A Review of Chapter 9, 10, 11 & 12
A Review of Chapter 9, 10, 11 & 12
In Chapter 9, it describes the connections between the politics and the market in textile and apparel trade in America. Auggie Tantillo, who fought his whole life against the flooding of cheap clothing imports from other countries, opposed any free trade access to the American market. Though the size of his group kept shrinking and some even selected to stand on the other side, he never gave up and did his best to save jobs for American workers. With the efforts of him and his allies, the American administration had to compromise to set quotas and restrictions on imports of Chinese textile and apparel goods. Julia Hughes, with most economists, were on the opposite side and favored the free trade to the American market. However, the author saw that from a different point of view that politics played a big part role in the trade flows. American government protected domestic industries and jobs through all kinds of trade rules, which influenced the market in return. The Author also pointed out that America was not the only country which adopted the complicated trade policies to protect their own industries.
In Chapter 10, it discusses how the politics evolved to dominate over the apparel business in the world. Firstly the author explained three factors that made the role of governments still prevalent in the apparel business: the size of textile and apparel plants, the strength of industry alliances and the increasing public concerns about the trade in America. It was argued that most of the money were spent to keep the American textile industry silent so that the nation could continue to the free trade. That historical pattern lasted for nearly 60 years. Started from VER to STA, then to LTA, then to MFA, the American domestic textile industry benefited a lot. But after Reagan won the second term, the leverage over him was gone. Then a new alliance was formed from American textile and apparel industries to fight against the imports. It was called as “seed-to-shirt coalition.” But soon that coalition fell into different directions. Then ITCB rose to stand for the interests of textile and apparel exporters from developing countries. With long negotiations, the MFA was finally abandoned.
In Chapter 11, it discusses the adverse impacts and unintended consequences of the trade policies placed in the textile and apparel industries. Those policies undermined the competitiveness of textile and apparel companies in America because of the soaring cost of the production of textile products. Another adverse impact was the additional regulatory risks to the industry. The economic costs of protecting domestic industry would also be shared by the lower-income workers, whom the policy makers initially aimed to help. Also, the import quotas made many low-end manufacturers become high-end producers in pursuit of more profits. The trade barriers protected American apparel industry friends, which sometimes conflicted with the textile sector’s interests. With the textile and apparel quotas, many small developing countries had a chance to get into the American market. The trade barriers made companies in the world start a race for quotas.

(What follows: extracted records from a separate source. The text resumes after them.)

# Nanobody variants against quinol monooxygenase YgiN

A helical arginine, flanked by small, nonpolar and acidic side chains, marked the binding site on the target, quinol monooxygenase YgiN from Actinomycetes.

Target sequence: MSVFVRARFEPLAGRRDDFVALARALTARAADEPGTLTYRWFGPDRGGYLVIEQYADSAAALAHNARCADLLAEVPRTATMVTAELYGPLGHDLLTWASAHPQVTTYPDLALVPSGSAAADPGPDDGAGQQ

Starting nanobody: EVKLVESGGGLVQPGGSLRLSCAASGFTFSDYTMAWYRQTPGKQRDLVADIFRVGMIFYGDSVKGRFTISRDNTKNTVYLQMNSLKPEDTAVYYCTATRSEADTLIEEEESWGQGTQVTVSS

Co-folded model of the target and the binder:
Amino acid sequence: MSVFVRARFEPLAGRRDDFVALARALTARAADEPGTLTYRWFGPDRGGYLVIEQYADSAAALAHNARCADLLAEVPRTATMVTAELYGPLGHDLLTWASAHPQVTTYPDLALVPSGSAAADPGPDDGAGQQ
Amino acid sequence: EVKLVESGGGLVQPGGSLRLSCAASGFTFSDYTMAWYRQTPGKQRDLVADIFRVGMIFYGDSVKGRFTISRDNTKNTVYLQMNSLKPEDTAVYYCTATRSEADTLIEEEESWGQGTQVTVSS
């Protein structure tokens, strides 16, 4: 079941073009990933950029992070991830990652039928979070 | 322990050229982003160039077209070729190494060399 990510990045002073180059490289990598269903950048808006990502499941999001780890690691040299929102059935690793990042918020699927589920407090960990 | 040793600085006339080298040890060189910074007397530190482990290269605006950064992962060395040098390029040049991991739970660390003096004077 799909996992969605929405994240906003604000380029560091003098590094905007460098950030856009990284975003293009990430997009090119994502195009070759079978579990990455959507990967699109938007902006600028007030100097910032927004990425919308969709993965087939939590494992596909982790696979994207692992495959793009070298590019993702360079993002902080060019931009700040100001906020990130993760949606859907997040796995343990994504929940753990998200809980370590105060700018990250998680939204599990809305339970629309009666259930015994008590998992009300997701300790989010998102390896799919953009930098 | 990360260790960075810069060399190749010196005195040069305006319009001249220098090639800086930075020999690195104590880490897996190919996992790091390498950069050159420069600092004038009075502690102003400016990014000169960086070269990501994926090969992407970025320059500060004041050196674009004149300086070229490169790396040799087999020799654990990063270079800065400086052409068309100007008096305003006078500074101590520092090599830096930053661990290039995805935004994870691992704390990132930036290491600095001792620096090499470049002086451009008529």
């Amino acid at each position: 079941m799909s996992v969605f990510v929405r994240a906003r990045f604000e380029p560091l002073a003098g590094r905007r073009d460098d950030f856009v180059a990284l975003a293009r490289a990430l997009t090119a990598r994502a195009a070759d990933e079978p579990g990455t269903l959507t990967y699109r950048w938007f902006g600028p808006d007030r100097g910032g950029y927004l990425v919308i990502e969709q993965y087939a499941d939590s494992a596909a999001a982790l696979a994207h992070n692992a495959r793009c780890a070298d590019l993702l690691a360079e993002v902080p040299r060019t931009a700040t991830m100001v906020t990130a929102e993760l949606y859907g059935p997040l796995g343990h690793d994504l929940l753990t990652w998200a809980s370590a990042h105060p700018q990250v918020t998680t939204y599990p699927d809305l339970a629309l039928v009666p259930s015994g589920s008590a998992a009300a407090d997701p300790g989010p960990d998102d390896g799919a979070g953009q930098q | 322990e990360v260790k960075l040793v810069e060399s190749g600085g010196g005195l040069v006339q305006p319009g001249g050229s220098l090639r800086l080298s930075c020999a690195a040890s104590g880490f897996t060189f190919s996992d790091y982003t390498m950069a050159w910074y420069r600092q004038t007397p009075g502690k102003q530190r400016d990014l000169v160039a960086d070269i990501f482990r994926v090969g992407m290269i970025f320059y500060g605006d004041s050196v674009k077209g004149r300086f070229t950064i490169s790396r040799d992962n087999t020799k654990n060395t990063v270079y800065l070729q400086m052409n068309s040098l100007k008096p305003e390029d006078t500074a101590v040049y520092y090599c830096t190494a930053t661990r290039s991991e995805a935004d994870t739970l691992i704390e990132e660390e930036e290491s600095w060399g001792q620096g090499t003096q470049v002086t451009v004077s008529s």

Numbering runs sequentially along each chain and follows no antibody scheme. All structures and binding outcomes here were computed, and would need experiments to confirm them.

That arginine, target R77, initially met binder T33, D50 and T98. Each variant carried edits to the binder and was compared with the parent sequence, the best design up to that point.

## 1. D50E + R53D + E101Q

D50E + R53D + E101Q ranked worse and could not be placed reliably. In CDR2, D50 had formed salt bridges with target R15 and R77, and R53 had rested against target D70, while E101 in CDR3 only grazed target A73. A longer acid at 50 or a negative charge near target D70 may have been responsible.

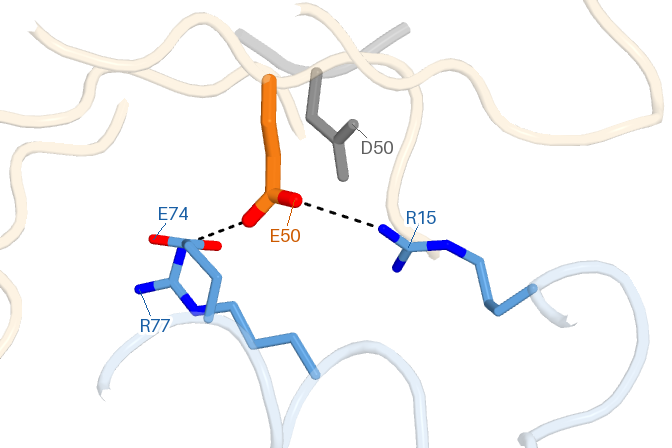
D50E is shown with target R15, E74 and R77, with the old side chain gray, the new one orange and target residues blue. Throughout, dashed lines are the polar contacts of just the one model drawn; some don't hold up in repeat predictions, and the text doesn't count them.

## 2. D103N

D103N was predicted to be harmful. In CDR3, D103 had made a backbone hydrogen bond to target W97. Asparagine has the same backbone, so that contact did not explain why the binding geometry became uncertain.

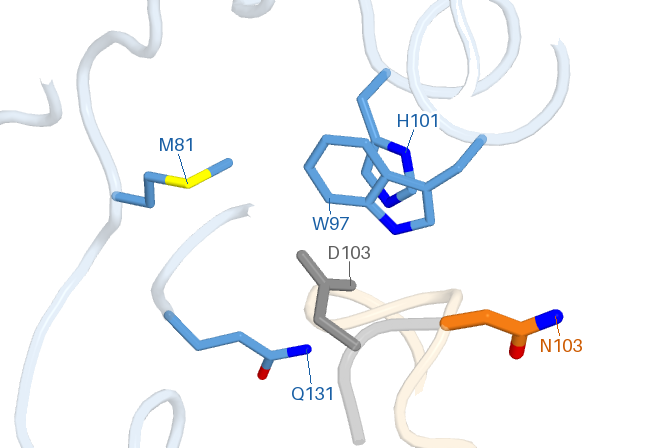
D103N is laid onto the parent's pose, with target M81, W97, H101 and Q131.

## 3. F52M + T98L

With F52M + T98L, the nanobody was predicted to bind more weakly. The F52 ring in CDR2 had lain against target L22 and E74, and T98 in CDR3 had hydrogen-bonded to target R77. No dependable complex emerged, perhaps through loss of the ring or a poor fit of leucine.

In Chapter 12, it analyzes the politics behind the actions taken to China in textile and apparel imports. While Bush’s administration encouraged the free trade, they also made side payments to the domestic textile and apparel industries. Bush exchanged the promise to protect domestic textile industry with the textile Republicans to get a successful execution of CAFTA. Soon after that, the quotas on China was recovered through an agreement limiting China’s imports, which brought relief of pressure for many other developing countries. In 2008 presidential election, Obama also made a similar commitment, like all the other former presidents after World War II, to supporting the domestic textile industry. However, most of the quotas were lifted in China in 2009. It was only politics played by the government.
To conclude, the trade barriers indeed play a significant role in the protection of domestic industries in America. However, not only America but also many other rich countries set various trade barriers to protect their economy and industries. Even some developing countries also have built the trade barriers to prevent themselves from economic and environmental loss. The emerging of trade barriers become a more common phenomenon in the global trade today and is a by-product of the global development of economy, society, and technology. Thus, it is not correct by simply saying the trade barriers are good or bad. As the society develops fast, people become more aware of the safety and sustainable development of the environment. The industries involved in severe destruction threats to the environment and human’s health would be deserted step by step. Particularly, the trade barriers are also conducive to the reduction of sweatshops to some degree in the world. However, some shortcomings of the trade barriers shouldn’t be ignored, either. For example, the trade barriers for high technology and sophisticated equipment from the developed countries resulted in the imbalance of scientific development for some underdeveloped countries in the world. Particularly in Africa, the people there not only lack sufficient food, good medical care system, and specialists in various industries, they also require high technology and sophisticated equipment to support their further development. Besides that, overprotection of one’s economy and the environment through unilateral unreasonable trade barriers can also be a problem. That situation would probably happen with the rich and developed countries, who fear that the other countries would surpass them and threaten their political and economic positions in the world. Therefore, when we judge the trade barriers, we need to take into account the real situation.